[[ Data for the task open ]]
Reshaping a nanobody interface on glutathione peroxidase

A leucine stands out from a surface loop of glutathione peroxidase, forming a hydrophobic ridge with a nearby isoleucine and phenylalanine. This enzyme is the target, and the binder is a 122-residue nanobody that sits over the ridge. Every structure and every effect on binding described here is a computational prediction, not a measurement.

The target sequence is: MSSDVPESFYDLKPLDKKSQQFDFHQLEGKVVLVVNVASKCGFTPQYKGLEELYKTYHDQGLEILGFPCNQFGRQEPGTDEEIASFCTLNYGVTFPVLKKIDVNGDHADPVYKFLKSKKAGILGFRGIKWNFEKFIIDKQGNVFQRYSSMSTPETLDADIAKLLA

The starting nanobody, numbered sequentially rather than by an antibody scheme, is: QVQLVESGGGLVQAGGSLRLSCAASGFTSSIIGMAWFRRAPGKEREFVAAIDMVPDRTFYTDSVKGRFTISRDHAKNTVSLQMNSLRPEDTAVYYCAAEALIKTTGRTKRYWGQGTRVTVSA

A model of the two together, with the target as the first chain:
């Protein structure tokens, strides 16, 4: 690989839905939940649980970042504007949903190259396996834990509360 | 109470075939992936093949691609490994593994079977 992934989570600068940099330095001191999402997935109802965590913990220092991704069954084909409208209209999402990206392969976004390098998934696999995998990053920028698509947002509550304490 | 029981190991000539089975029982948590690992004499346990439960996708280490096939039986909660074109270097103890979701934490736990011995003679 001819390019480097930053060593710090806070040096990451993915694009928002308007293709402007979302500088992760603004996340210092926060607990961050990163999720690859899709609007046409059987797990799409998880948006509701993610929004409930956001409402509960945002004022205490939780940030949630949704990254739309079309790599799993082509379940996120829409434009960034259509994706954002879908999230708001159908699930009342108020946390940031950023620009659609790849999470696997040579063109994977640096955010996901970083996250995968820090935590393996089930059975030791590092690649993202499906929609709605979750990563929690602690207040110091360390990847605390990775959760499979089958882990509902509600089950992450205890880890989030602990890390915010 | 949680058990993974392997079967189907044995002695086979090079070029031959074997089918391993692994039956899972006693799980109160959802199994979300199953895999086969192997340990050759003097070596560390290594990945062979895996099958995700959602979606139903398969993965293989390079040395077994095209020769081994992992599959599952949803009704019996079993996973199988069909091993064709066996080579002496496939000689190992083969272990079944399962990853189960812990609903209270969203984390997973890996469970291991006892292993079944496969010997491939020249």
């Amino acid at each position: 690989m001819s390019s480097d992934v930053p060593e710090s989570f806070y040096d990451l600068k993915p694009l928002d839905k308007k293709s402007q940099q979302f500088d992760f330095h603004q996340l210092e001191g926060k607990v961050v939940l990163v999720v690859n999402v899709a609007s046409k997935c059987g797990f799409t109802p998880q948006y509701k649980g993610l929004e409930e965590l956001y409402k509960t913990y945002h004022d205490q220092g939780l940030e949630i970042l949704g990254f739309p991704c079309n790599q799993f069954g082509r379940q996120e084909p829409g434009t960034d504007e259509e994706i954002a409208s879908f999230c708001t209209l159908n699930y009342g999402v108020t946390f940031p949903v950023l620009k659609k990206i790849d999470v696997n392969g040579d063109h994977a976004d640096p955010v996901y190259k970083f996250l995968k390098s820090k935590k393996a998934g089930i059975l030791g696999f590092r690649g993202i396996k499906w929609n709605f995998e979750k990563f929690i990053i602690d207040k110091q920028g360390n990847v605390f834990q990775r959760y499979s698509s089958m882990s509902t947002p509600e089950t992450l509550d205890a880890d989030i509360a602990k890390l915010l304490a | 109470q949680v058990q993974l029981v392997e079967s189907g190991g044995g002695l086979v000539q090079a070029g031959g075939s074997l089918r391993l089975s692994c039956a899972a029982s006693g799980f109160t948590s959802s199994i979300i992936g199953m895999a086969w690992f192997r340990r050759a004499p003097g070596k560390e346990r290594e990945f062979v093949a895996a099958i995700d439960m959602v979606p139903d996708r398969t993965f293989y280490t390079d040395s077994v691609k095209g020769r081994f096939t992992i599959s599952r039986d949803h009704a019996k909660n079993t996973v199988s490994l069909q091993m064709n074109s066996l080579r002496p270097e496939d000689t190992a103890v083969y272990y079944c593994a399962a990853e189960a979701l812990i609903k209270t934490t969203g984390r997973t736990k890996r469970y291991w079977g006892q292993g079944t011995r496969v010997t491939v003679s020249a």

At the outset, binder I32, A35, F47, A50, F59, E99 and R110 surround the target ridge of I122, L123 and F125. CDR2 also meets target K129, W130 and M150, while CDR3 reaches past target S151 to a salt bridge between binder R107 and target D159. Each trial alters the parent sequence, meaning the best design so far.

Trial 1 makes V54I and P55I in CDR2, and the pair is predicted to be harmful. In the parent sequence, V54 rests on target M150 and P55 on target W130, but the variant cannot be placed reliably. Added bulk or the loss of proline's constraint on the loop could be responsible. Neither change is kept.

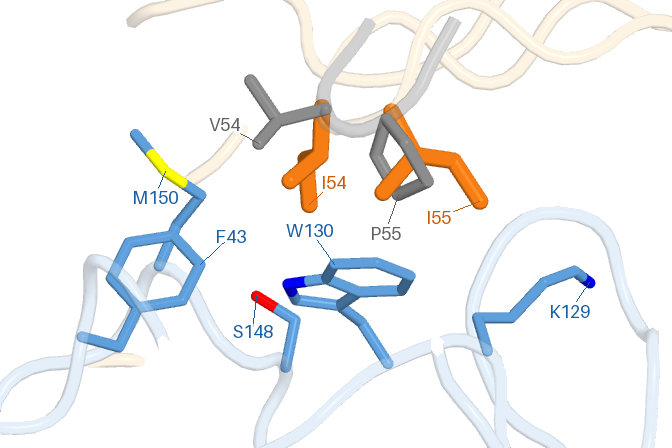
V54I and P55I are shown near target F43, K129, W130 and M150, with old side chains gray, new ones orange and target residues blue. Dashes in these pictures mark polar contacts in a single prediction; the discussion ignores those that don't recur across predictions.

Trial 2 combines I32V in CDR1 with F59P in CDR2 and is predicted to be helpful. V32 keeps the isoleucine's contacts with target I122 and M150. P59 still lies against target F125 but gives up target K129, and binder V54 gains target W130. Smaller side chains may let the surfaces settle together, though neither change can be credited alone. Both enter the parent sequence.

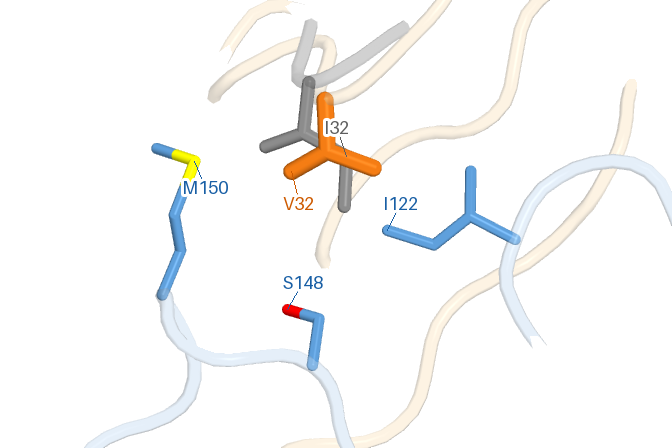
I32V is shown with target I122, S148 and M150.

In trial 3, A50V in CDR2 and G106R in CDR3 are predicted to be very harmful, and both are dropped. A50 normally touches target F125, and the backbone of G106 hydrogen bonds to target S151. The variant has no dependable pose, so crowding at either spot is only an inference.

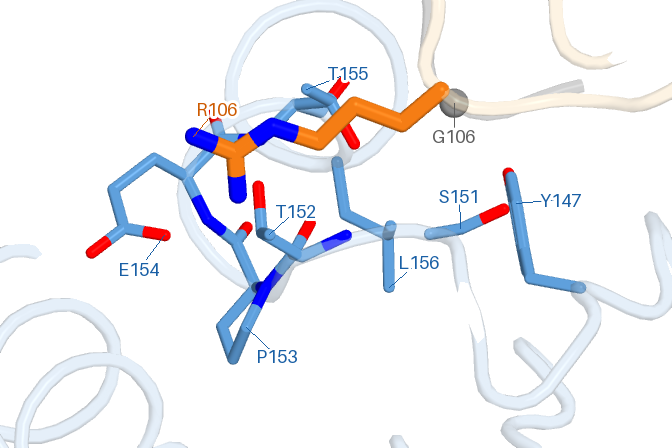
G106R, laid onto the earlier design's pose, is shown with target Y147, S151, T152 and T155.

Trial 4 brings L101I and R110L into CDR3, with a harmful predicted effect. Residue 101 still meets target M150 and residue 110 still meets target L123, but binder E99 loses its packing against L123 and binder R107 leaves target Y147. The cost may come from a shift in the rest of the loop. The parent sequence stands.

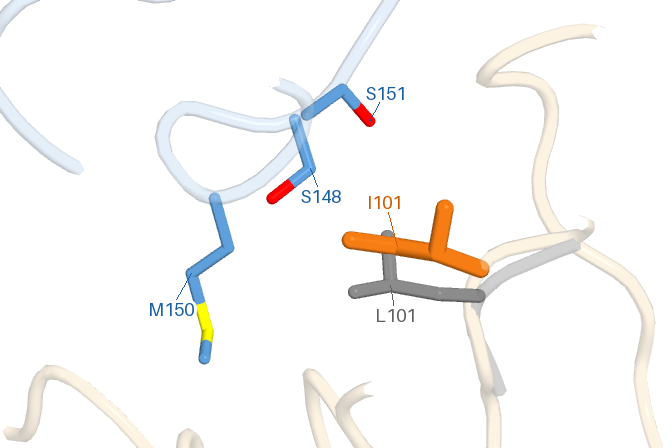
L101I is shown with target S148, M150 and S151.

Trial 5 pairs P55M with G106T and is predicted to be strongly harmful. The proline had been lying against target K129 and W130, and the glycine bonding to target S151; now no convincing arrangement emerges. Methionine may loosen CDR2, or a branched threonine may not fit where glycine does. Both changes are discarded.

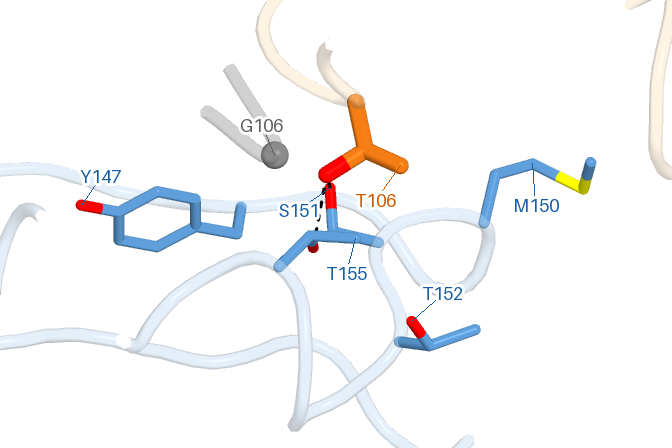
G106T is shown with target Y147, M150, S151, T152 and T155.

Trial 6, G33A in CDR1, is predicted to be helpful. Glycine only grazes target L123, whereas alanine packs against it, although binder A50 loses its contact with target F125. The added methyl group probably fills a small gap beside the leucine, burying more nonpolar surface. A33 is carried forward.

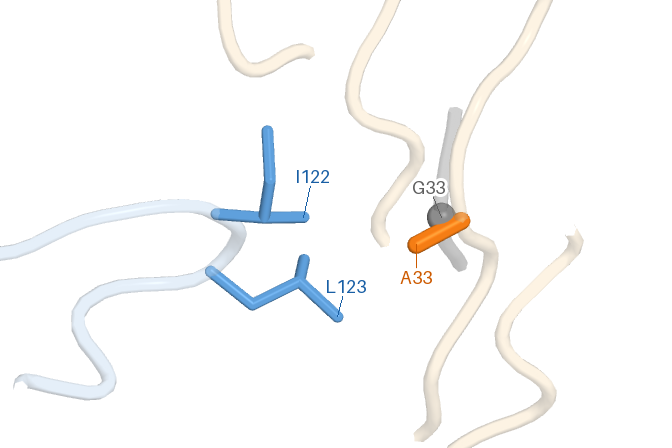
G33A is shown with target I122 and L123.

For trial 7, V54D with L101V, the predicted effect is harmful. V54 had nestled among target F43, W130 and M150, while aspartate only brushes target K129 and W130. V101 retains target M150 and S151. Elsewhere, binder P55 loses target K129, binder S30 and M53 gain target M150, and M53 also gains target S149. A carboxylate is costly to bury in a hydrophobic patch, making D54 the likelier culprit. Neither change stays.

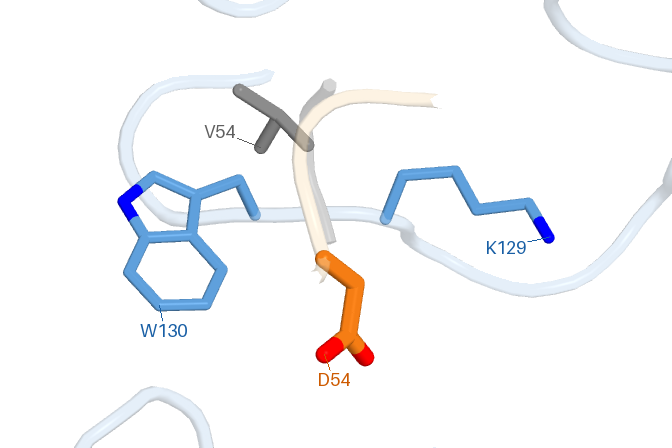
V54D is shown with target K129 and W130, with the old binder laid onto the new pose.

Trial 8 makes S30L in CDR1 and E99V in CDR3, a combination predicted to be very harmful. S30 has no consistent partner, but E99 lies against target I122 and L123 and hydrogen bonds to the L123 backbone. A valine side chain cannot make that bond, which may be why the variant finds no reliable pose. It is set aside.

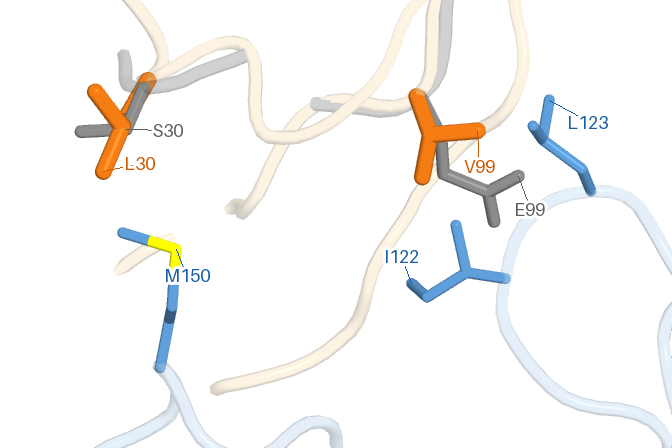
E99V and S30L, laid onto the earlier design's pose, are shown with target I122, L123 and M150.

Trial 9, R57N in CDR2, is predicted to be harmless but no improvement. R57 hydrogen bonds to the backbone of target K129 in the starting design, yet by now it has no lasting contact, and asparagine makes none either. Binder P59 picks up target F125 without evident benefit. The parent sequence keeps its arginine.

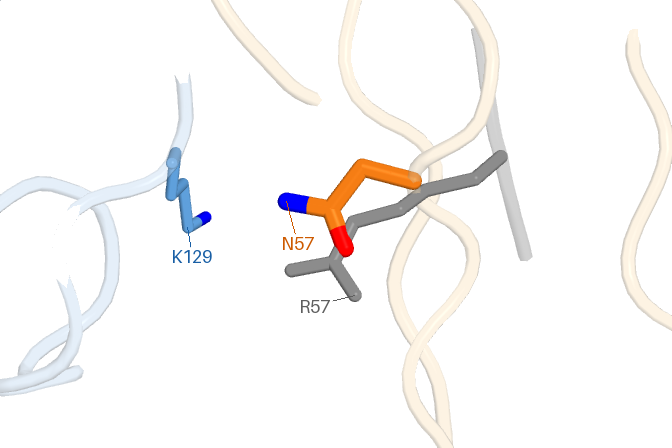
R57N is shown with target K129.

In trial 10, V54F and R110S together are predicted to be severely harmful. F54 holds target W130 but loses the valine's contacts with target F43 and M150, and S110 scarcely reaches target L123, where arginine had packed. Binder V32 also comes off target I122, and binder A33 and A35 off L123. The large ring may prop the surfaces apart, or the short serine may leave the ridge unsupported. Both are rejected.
[[ Data for the task closed ]]
How to complete this task :: Scan the entries above for the word "while" and collect each line holding it.

Written reply ::
At the outset, binder I32, A35, F47, A50, F59, E99 and R110 surround the target ridge of I122, L123 and F125. CDR2 also meets target K129, W130 and M150, while CDR3 reaches past target S151 to a salt bridge between binder R107 and target D159. Each trial alters the parent sequence, meaning the best design so far.
For trial 7, V54D with L101V, the predicted effect is harmful. V54 had nestled among target F43, W130 and M150, while aspartate only brushes target K129 and W130. V101 retains target M150 and S151. Elsewhere, binder P55 loses target K129, binder S30 and M53 gain target M150, and M53 also gains target S149. A carboxylate is costly to bury in a hydrophobic patch, making D54 the likelier culprit. Neither change stays.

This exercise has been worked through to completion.